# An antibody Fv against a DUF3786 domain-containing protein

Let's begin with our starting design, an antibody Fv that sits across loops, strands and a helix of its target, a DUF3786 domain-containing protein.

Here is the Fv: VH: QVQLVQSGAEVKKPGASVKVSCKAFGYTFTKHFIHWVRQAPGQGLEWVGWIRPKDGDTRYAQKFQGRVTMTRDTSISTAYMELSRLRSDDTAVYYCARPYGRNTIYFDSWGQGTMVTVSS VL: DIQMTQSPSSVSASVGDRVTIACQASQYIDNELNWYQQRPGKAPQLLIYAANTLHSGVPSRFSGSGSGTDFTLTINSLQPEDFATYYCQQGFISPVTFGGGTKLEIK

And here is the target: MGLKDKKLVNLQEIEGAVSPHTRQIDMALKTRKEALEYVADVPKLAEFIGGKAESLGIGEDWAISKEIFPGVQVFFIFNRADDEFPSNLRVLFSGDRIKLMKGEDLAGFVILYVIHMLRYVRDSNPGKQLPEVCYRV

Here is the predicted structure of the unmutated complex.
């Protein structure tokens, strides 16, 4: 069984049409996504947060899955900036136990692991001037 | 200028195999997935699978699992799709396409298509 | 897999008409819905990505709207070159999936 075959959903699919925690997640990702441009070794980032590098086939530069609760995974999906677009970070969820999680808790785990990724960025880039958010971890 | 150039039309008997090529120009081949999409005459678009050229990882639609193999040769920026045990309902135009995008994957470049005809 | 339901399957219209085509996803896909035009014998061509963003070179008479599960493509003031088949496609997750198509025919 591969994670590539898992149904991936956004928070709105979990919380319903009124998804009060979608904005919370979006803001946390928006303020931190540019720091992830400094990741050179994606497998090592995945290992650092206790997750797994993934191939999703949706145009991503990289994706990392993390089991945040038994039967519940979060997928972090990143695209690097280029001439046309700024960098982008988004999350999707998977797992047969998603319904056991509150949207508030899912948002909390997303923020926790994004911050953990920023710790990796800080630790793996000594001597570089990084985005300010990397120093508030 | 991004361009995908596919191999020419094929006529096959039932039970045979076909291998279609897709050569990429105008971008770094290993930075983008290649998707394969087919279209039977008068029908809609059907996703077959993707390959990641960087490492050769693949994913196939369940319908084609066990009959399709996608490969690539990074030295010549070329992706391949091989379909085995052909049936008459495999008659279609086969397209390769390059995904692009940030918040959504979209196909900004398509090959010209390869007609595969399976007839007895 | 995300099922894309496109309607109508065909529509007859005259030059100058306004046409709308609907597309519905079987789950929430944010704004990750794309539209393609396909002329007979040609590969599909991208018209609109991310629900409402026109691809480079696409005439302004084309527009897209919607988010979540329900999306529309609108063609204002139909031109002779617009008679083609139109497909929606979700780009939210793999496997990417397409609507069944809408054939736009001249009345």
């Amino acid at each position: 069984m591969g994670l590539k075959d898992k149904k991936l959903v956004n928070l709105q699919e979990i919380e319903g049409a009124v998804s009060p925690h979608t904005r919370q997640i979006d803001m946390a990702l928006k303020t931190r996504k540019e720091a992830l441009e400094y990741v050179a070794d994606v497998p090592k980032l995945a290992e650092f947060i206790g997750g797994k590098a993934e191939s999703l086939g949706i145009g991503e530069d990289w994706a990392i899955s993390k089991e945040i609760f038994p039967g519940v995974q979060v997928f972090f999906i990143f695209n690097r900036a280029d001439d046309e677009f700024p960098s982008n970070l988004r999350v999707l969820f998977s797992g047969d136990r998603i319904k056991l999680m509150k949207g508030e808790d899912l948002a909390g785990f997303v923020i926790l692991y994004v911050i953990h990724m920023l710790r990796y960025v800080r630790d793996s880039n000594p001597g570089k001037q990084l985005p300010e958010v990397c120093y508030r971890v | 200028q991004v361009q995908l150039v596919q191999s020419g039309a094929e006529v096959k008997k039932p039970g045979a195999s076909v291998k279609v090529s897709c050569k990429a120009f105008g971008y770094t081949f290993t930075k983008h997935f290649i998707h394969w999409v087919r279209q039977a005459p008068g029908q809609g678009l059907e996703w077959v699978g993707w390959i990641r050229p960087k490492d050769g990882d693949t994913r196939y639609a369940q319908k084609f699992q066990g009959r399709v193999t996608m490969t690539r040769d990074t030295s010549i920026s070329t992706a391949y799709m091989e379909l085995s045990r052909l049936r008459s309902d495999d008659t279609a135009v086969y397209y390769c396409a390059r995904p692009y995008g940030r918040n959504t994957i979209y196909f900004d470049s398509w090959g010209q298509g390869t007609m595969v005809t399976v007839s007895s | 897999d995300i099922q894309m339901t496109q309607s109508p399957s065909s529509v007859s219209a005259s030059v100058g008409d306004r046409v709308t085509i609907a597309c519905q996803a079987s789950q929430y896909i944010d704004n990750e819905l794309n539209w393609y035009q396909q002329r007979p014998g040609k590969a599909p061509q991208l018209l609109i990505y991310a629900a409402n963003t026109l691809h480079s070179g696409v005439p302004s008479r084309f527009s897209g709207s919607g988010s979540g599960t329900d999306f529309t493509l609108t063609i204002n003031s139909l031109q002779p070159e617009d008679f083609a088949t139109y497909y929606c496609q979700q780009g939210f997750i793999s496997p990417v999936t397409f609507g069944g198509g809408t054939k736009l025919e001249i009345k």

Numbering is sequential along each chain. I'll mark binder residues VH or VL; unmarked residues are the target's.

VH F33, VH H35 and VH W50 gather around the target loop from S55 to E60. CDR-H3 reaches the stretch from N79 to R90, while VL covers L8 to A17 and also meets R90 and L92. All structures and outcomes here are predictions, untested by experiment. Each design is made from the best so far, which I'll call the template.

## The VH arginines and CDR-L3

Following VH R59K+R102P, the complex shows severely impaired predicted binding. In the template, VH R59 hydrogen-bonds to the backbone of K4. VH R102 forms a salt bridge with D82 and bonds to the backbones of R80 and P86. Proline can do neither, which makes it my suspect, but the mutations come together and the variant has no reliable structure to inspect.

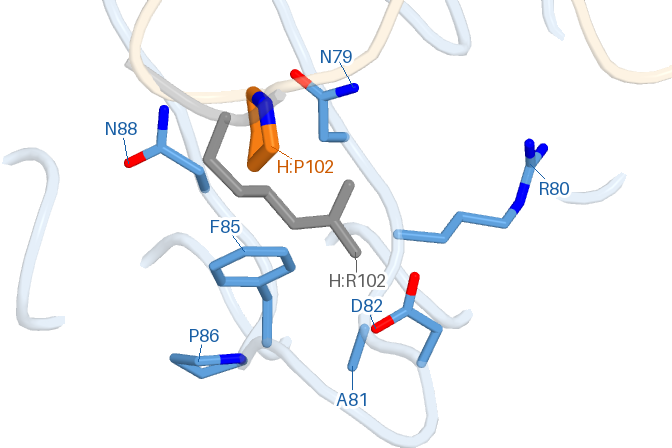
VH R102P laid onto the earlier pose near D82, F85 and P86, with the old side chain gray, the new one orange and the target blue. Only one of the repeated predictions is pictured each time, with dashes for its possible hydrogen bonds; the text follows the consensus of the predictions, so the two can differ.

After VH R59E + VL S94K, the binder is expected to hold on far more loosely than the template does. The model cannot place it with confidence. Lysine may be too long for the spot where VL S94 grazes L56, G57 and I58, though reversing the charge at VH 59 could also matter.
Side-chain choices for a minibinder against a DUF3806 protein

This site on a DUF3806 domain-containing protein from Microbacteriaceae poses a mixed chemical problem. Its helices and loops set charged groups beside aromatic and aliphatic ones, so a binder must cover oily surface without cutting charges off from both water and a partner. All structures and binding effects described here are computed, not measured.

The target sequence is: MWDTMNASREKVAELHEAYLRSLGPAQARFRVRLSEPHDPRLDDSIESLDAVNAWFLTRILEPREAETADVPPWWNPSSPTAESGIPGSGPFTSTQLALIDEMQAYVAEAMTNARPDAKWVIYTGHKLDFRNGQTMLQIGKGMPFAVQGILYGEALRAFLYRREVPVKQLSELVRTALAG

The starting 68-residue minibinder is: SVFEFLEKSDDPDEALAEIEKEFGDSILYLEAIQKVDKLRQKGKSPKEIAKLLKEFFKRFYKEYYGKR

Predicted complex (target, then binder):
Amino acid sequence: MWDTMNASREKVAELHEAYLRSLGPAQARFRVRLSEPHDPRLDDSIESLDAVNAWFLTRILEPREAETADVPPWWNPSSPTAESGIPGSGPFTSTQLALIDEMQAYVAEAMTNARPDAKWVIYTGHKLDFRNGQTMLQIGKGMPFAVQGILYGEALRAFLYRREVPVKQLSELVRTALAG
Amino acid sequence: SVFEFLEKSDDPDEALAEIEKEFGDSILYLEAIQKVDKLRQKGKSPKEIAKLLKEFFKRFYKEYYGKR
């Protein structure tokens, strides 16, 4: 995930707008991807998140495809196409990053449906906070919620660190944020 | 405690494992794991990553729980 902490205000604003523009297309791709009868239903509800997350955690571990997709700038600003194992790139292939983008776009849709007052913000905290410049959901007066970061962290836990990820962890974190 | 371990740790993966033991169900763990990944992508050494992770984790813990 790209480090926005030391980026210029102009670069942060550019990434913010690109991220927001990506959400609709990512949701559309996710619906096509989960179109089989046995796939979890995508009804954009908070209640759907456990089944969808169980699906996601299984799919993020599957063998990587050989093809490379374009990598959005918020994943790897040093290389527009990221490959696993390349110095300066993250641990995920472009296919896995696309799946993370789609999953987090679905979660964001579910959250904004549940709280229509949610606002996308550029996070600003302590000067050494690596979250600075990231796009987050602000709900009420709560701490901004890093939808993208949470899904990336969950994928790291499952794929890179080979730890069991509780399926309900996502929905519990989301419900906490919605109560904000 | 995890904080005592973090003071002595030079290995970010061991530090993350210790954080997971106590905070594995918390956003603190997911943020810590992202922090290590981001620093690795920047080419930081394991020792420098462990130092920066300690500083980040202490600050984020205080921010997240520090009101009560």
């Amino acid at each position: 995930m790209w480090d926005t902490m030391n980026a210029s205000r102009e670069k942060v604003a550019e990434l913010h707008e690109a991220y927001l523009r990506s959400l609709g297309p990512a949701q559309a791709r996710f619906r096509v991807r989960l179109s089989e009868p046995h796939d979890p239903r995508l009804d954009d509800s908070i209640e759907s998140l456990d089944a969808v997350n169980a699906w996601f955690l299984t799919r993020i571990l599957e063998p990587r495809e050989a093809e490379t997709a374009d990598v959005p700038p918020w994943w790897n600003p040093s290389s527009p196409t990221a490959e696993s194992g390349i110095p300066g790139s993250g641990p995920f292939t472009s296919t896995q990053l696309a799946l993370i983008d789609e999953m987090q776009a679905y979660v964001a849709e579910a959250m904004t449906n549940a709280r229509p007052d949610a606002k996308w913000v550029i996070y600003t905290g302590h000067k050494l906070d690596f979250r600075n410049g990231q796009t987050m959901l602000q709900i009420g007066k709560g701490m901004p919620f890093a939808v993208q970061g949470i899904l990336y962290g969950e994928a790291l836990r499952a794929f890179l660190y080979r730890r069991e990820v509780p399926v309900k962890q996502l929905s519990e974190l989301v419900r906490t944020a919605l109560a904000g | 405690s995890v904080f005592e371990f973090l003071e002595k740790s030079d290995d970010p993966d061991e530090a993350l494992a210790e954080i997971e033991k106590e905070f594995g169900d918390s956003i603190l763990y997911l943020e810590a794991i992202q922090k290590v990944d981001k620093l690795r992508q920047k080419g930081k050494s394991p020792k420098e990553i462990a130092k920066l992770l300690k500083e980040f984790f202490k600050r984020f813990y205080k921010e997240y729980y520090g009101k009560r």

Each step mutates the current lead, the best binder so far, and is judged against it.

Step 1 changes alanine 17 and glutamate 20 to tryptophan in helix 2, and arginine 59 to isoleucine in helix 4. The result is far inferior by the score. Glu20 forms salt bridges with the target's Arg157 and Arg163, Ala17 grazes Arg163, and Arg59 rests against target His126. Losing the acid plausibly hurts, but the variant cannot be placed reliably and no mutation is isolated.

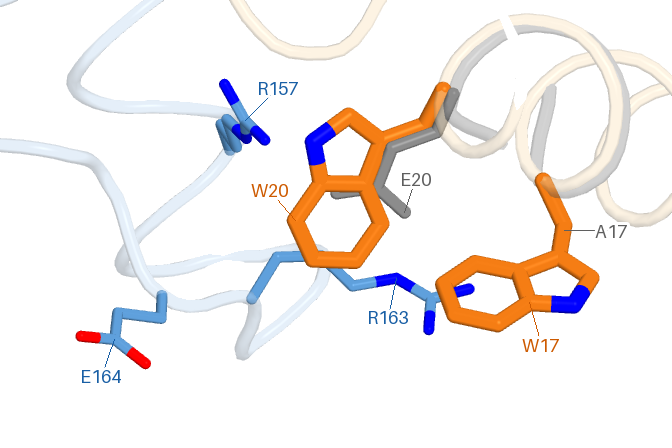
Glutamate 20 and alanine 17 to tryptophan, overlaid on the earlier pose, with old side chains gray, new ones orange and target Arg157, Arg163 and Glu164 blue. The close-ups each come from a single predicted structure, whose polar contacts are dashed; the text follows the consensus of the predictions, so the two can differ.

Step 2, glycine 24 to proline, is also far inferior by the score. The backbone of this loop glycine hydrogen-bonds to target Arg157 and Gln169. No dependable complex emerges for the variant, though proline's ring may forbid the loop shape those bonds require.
____________
ASSIGNED TASK »
Repeat, word for word, the lines from the opening of the material through the line containing "Here is the predicted".

EXERCISE RESULT »
# An antibody Fv against a DUF3786 domain-containing protein

Let's begin with our starting design, an antibody Fv that sits across loops, strands and a helix of its target, a DUF3786 domain-containing protein.

Here is the Fv: VH: QVQLVQSGAEVKKPGASVKVSCKAFGYTFTKHFIHWVRQAPGQGLEWVGWIRPKDGDTRYAQKFQGRVTMTRDTSISTAYMELSRLRSDDTAVYYCARPYGRNTIYFDSWGQGTMVTVSS VL: DIQMTQSPSSVSASVGDRVTIACQASQYIDNELNWYQQRPGKAPQLLIYAANTLHSGVPSRFSGSGSGTDFTLTINSLQPEDFATYYCQQGFISPVTFGGGTKLEIK

And here is the target: MGLKDKKLVNLQEIEGAVSPHTRQIDMALKTRKEALEYVADVPKLAEFIGGKAESLGIGEDWAISKEIFPGVQVFFIFNRADDEFPSNLRVLFSGDRIKLMKGEDLAGFVILYVIHMLRYVRDSNPGKQLPEVCYRV

Here is the predicted structure of the unmutated complex.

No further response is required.